Marginale neiging tot importeren (MPM)
Wat is de marginale neiging tot importeren (MPM)?
De marginale neiging tot invoer (MPM) is de hoeveelheid invoer die toeneemt of afneemt met elke eenheid die het besteedbaar inkomen stijgt of daalt . Het idee is dat stijgende inkomens voor bedrijven en huishoudens leiden tot een grotere vraag naar goederen uit het buitenland en vice versa.
Belangrijkste leerpunten
- De marginale neiging tot invoer (MPM) is de verandering in de invoer die wordt veroorzaakt door een verandering in het beschikbare inkomen.

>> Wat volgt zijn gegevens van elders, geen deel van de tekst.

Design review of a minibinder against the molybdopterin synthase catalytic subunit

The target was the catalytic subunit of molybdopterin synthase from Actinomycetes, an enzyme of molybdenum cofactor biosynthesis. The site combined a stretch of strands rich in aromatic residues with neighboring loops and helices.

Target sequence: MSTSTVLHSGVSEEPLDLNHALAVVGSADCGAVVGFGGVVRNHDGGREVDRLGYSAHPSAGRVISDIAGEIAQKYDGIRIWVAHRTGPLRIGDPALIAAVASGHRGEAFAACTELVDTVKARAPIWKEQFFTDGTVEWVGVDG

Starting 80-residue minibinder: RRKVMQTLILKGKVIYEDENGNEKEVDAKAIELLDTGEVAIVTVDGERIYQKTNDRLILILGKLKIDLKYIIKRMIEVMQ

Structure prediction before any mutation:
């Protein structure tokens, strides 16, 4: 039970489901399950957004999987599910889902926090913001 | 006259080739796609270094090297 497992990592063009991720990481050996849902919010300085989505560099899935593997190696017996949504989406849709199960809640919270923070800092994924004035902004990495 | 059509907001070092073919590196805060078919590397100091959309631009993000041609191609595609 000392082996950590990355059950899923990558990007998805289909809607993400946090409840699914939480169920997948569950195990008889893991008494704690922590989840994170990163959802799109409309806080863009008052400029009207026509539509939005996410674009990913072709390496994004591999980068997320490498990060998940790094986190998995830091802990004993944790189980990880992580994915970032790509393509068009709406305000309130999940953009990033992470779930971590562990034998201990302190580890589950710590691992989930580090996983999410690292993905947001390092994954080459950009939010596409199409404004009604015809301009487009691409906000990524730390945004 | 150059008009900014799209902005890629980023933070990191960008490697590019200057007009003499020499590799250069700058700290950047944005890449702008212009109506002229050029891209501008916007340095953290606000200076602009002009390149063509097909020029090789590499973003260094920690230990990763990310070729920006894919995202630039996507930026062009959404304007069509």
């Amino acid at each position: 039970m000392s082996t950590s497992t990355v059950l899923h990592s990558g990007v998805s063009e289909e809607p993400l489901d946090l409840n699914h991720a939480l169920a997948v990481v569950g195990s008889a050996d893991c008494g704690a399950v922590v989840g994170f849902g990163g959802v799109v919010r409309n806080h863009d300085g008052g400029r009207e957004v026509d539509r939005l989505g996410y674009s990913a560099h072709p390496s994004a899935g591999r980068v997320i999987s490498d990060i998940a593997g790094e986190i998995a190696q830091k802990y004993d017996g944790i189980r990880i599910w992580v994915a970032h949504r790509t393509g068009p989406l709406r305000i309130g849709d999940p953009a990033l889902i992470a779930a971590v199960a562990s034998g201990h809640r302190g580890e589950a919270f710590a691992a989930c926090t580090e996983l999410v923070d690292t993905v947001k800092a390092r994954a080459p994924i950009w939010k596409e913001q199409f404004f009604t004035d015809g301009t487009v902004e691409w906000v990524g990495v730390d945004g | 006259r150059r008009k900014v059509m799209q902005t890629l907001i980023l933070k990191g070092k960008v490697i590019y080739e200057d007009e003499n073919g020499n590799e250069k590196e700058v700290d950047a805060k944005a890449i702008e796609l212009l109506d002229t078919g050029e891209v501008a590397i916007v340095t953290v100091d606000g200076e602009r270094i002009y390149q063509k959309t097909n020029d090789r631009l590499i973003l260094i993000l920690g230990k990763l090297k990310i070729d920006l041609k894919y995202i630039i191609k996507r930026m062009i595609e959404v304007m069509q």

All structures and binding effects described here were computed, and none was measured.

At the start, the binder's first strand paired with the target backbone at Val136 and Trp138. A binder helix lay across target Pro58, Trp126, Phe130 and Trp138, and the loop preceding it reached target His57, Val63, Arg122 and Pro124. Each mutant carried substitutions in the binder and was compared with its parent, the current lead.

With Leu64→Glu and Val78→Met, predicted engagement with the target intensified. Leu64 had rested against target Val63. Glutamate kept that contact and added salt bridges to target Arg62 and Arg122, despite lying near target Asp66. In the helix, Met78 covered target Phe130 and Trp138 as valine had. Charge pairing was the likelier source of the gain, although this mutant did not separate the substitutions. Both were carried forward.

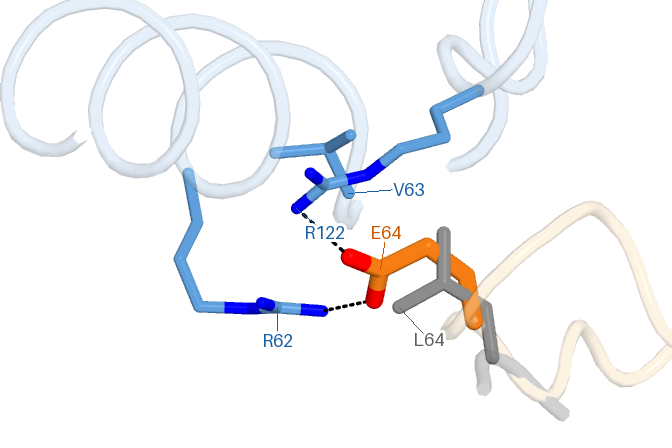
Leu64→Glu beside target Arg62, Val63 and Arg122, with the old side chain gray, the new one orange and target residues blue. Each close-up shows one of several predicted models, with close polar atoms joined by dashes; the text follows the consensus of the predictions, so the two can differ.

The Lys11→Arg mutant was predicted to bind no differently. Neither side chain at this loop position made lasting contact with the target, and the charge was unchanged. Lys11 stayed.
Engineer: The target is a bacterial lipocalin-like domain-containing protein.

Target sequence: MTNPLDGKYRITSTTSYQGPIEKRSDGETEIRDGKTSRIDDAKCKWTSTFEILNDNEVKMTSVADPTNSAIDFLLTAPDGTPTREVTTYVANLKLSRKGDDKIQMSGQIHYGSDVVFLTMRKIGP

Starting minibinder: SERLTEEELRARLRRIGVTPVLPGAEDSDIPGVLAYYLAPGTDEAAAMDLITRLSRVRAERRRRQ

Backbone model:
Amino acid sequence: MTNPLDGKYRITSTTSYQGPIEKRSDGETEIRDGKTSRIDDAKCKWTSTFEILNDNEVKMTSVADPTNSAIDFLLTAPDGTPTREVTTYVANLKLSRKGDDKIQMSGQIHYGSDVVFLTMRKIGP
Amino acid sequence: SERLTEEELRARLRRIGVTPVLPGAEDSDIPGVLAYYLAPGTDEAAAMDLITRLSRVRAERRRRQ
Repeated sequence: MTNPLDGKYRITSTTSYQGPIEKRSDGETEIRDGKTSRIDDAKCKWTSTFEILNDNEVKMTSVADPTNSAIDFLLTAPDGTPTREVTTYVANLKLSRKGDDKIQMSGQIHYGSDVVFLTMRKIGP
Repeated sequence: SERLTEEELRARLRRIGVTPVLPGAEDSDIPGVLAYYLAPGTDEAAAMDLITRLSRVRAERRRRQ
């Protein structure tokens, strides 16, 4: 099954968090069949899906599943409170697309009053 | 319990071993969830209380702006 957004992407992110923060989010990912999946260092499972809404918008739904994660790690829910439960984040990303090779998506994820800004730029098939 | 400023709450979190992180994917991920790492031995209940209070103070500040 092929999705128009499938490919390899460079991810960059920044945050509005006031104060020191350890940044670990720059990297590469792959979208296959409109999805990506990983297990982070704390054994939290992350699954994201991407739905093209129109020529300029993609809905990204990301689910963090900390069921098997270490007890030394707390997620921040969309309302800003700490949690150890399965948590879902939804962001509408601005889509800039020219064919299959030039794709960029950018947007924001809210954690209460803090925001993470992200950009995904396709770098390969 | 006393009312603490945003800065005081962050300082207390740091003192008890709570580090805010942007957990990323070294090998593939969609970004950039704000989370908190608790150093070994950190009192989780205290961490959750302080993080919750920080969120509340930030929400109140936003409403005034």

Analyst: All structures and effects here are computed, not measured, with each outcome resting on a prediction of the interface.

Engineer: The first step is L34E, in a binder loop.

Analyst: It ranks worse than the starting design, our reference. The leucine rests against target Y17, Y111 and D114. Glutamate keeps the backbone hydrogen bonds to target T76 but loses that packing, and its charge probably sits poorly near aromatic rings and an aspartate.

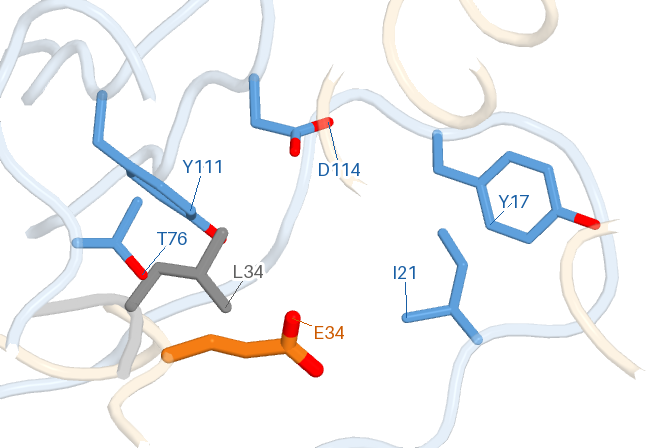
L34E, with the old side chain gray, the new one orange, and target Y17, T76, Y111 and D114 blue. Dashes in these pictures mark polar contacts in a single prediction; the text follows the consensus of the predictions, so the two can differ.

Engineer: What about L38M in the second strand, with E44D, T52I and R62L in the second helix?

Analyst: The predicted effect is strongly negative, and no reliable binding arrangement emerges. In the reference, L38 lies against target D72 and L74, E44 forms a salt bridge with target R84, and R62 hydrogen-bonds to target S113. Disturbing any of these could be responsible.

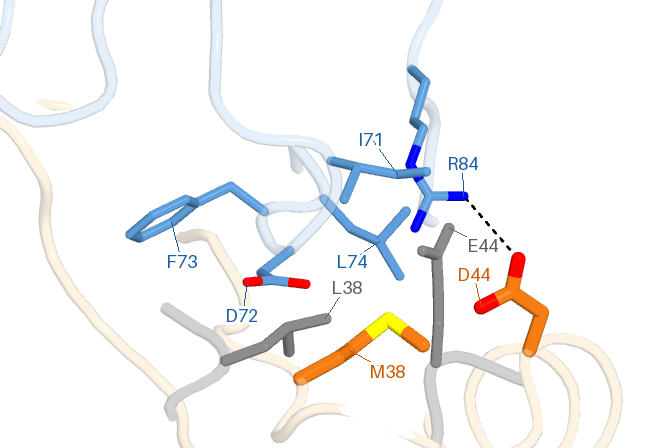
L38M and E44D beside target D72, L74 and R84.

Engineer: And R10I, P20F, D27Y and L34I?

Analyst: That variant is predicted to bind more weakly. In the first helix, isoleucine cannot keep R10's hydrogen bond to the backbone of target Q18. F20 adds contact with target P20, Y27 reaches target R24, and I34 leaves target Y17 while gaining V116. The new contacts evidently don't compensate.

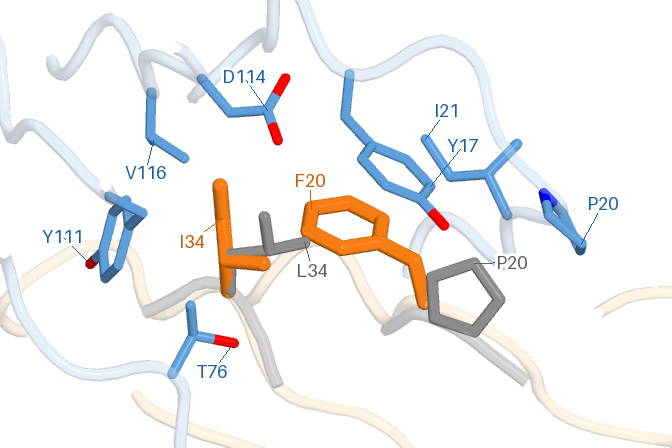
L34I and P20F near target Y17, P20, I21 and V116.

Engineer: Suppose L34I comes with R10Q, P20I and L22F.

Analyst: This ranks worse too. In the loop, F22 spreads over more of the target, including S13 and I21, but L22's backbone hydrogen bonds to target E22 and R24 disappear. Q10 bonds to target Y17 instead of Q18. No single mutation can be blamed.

- Het idee is dat stijgende inkomens voor bedrijven en huishoudens leiden tot een grotere vraag naar goederen uit het buitenland en vice versa.
- Landen die meer invoer consumeren naarmate het inkomen van hun bevolking toeneemt, hebben een aanzienlijke invloed op de wereldhandel.

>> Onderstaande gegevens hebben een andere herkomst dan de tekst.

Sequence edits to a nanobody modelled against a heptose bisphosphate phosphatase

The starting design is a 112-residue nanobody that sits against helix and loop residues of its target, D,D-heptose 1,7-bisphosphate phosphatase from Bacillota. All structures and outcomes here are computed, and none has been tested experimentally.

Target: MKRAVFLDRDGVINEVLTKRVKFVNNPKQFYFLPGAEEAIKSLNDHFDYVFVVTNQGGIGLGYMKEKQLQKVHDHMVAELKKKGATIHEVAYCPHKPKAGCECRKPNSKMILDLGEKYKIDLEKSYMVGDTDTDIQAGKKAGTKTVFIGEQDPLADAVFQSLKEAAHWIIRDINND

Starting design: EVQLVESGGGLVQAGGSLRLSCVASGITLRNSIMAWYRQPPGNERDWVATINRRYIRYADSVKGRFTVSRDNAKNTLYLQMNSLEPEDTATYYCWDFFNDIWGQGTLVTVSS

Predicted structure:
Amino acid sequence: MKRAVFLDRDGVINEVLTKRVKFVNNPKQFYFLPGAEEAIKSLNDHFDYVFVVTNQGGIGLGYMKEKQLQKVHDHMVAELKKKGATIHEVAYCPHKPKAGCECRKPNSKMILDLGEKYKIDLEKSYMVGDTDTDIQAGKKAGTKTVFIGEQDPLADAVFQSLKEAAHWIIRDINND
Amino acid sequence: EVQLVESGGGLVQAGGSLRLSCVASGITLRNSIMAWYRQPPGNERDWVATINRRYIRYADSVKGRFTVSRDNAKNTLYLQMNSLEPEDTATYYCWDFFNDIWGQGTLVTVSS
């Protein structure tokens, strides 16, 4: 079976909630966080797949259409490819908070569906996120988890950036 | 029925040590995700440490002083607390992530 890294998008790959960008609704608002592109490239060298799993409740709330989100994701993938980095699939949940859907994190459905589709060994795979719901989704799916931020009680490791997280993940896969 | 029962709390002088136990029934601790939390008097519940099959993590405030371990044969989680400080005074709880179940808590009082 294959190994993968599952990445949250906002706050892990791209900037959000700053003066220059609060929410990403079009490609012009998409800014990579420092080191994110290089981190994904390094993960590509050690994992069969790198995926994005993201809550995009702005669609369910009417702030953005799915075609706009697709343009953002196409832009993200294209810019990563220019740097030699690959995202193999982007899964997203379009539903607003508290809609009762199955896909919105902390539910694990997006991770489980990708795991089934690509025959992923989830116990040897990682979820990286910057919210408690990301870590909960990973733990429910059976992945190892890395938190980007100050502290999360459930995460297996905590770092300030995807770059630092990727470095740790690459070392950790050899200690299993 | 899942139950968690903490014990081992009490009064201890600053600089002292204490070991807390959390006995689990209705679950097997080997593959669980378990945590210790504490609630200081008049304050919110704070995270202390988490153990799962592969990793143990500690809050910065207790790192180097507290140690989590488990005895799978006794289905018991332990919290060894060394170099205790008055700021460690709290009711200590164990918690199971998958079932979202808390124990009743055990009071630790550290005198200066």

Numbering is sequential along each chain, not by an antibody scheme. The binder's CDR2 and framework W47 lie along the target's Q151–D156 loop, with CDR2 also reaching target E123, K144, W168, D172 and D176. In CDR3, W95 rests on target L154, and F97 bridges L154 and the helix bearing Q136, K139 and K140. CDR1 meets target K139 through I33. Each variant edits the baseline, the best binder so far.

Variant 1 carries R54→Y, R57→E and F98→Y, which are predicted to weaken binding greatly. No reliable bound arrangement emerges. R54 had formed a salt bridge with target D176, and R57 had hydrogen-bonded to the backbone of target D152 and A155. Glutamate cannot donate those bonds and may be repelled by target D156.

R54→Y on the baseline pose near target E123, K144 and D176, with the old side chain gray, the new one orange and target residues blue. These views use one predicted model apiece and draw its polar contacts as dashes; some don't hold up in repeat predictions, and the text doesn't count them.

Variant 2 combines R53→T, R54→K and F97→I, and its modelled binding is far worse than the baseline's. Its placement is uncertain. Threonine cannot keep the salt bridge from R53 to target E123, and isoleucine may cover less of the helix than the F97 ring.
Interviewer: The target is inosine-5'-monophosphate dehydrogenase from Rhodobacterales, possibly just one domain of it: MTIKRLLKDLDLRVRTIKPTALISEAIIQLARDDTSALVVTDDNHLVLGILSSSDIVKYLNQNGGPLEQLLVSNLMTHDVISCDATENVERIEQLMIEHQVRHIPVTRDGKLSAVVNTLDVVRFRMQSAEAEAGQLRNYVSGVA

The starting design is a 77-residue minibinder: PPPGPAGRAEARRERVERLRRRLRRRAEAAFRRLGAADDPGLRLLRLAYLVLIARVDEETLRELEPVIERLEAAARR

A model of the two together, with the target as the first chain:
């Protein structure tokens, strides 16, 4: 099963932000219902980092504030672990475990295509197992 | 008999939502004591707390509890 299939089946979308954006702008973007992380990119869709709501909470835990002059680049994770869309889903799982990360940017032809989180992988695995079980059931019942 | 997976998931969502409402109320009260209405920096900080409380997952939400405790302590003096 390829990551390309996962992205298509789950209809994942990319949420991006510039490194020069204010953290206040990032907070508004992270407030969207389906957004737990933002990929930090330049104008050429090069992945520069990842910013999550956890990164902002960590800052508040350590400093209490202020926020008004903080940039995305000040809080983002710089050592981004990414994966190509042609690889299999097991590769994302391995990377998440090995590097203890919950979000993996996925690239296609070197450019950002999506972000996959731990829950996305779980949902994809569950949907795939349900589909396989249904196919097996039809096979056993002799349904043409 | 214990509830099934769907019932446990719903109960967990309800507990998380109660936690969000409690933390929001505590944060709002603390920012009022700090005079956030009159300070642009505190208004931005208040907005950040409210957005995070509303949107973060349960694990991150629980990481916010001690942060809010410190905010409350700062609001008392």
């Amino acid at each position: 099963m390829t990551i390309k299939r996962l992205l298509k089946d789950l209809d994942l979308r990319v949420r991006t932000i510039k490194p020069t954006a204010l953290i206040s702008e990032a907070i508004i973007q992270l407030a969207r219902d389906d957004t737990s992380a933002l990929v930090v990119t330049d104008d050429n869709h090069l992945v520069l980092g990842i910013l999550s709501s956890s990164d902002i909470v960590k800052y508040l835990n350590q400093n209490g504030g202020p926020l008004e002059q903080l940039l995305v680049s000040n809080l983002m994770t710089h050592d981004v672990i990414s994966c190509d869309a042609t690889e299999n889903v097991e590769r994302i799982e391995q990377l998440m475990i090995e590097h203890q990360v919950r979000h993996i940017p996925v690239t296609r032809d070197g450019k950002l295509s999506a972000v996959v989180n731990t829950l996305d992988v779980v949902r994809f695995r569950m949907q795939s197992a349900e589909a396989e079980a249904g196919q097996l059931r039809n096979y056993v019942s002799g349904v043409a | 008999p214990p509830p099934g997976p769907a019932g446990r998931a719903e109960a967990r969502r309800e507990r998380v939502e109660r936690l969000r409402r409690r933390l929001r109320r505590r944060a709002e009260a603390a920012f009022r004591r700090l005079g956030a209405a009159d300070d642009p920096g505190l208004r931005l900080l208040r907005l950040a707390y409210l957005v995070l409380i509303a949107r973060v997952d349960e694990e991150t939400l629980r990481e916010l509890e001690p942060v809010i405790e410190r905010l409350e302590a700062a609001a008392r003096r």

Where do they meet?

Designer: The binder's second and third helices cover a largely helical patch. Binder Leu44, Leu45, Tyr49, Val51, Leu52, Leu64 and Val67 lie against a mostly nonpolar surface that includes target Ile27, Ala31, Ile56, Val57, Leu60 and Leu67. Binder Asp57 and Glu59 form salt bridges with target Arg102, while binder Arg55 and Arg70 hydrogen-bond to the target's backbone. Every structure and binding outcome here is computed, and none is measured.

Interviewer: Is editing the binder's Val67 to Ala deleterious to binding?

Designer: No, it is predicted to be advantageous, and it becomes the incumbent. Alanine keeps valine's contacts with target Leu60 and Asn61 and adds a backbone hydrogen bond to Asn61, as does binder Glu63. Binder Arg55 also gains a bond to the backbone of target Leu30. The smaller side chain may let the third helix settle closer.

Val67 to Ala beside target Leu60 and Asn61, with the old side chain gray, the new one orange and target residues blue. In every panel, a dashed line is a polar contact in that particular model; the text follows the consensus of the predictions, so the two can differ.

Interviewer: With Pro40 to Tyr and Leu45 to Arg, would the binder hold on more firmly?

- Ontwikkelde economieën met voldoende natuurlijke hulpbronnen binnen hun grenzen hebben doorgaans een lagere MPM dan ontwikkelingslanden zonder deze hulpbronnen.
Hoe marginale neiging tot importeren (MPM) werkt
MPM is een onderdeel van de keynesiaanse macro-economische theorie. Het wordt berekend als dIm / dY, dat wil zeggen de afgeleide van de importfunctie (Im) met betrekking tot de afgeleide van de inkomstenfunctie (Y).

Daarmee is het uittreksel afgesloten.